## TASK TO COMPLETE
The answer must be an exact copy of the records, with every picture removed.

### ENTRIES SUPPLIED

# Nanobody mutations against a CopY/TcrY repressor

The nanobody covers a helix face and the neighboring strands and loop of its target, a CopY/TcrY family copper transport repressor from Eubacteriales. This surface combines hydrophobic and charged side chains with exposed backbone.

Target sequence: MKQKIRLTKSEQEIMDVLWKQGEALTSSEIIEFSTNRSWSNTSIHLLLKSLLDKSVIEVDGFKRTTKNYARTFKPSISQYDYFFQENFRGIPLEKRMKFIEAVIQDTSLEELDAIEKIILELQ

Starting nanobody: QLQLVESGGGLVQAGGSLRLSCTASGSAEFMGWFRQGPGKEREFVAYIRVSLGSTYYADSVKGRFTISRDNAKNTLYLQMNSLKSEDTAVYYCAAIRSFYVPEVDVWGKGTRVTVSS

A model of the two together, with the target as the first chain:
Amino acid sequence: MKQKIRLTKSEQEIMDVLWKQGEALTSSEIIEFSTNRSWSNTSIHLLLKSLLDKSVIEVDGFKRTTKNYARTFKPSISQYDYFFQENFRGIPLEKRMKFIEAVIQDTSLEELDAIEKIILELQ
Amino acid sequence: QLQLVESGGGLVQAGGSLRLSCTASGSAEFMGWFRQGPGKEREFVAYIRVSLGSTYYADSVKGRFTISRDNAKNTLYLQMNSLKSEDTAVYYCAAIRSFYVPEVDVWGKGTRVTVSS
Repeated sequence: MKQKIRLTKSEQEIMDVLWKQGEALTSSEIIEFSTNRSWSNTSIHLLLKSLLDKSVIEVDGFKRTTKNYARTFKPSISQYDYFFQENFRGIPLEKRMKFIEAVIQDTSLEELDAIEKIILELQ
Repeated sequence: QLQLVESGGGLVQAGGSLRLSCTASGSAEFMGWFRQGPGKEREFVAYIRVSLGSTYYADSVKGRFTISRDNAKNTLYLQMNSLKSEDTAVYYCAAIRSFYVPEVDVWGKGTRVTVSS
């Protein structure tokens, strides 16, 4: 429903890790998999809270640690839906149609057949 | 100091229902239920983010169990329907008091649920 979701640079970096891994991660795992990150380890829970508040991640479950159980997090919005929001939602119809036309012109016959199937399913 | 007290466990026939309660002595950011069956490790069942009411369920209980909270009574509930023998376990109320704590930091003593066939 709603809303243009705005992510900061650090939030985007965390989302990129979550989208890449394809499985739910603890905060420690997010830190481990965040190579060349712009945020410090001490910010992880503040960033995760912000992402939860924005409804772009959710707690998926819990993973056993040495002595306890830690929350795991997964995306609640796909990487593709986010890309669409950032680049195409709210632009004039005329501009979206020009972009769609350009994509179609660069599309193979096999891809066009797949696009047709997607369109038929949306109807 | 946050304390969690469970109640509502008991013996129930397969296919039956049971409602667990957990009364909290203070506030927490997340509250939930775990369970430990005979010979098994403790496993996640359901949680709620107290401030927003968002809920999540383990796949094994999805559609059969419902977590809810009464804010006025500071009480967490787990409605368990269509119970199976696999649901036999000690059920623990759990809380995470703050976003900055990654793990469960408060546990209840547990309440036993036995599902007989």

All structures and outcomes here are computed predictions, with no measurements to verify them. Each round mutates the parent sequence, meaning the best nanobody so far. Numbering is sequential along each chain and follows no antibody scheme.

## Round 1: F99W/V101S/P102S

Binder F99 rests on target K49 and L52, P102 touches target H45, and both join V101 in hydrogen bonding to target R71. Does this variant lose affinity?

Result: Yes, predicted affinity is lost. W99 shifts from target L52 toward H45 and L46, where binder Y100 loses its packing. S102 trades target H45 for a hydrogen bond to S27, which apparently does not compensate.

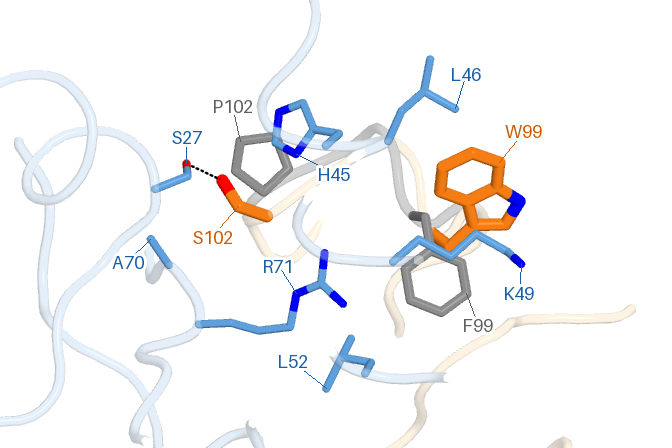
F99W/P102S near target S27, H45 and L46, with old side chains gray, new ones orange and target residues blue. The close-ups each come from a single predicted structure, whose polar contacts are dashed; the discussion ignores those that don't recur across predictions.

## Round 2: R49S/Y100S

######

## EXERCISE RESULT
# Nanobody mutations against a CopY/TcrY repressor

The nanobody covers a helix face and the neighboring strands and loop of its target, a CopY/TcrY family copper transport repressor from Eubacteriales. This surface combines hydrophobic and charged side chains with exposed backbone.

Target sequence: MKQKIRLTKSEQEIMDVLWKQGEALTSSEIIEFSTNRSWSNTSIHLLLKSLLDKSVIEVDGFKRTTKNYARTFKPSISQYDYFFQENFRGIPLEKRMKFIEAVIQDTSLEELDAIEKIILELQ

Starting nanobody: QLQLVESGGGLVQAGGSLRLSCTASGSAEFMGWFRQGPGKEREFVAYIRVSLGSTYYADSVKGRFTISRDNAKNTLYLQMNSLKSEDTAVYYCAAIRSFYVPEVDVWGKGTRVTVSS

A model of the two together, with the target as the first chain:
Amino acid sequence: MKQKIRLTKSEQEIMDVLWKQGEALTSSEIIEFSTNRSWSNTSIHLLLKSLLDKSVIEVDGFKRTTKNYARTFKPSISQYDYFFQENFRGIPLEKRMKFIEAVIQDTSLEELDAIEKIILELQ
Amino acid sequence: QLQLVESGGGLVQAGGSLRLSCTASGSAEFMGWFRQGPGKEREFVAYIRVSLGSTYYADSVKGRFTISRDNAKNTLYLQMNSLKSEDTAVYYCAAIRSFYVPEVDVWGKGTRVTVSS
Repeated sequence: MKQKIRLTKSEQEIMDVLWKQGEALTSSEIIEFSTNRSWSNTSIHLLLKSLLDKSVIEVDGFKRTTKNYARTFKPSISQYDYFFQENFRGIPLEKRMKFIEAVIQDTSLEELDAIEKIILELQ
Repeated sequence: QLQLVESGGGLVQAGGSLRLSCTASGSAEFMGWFRQGPGKEREFVAYIRVSLGSTYYADSVKGRFTISRDNAKNTLYLQMNSLKSEDTAVYYCAAIRSFYVPEVDVWGKGTRVTVSS
């Protein structure tokens, strides 16, 4: 429903890790998999809270640690839906149609057949 | 100091229902239920983010169990329907008091649920 979701640079970096891994991660795992990150380890829970508040991640479950159980997090919005929001939602119809036309012109016959199937399913 | 007290466990026939309660002595950011069956490790069942009411369920209980909270009574509930023998376990109320704590930091003593066939 709603809303243009705005992510900061650090939030985007965390989302990129979550989208890449394809499985739910603890905060420690997010830190481990965040190579060349712009945020410090001490910010992880503040960033995760912000992402939860924005409804772009959710707690998926819990993973056993040495002595306890830690929350795991997964995306609640796909990487593709986010890309669409950032680049195409709210632009004039005329501009979206020009972009769609350009994509179609660069599309193979096999891809066009797949696009047709997607369109038929949306109807 | 946050304390969690469970109640509502008991013996129930397969296919039956049971409602667990957990009364909290203070506030927490997340509250939930775990369970430990005979010979098994403790496993996640359901949680709620107290401030927003968002809920999540383990796949094994999805559609059969419902977590809810009464804010006025500071009480967490787990409605368990269509119970199976696999649901036999000690059920623990759990809380995470703050976003900055990654793990469960408060546990209840547990309440036993036995599902007989």

All structures and outcomes here are computed predictions, with no measurements to verify them. Each round mutates the parent sequence, meaning the best nanobody so far. Numbering is sequential along each chain and follows no antibody scheme.

## Round 1: F99W/V101S/P102S

Binder F99 rests on target K49 and L52, P102 touches target H45, and both join V101 in hydrogen bonding to target R71. Does this variant lose affinity?

Result: Yes, predicted affinity is lost. W99 shifts from target L52 toward H45 and L46, where binder Y100 loses its packing. S102 trades target H45 for a hydrogen bond to S27, which apparently does not compensate.

F99W/P102S near target S27, H45 and L46, with old side chains gray, new ones orange and target residues blue. The close-ups each come from a single predicted structure, whose polar contacts are dashed; the discussion ignores those that don't recur across predictions.

## Round 2: R49S/Y100S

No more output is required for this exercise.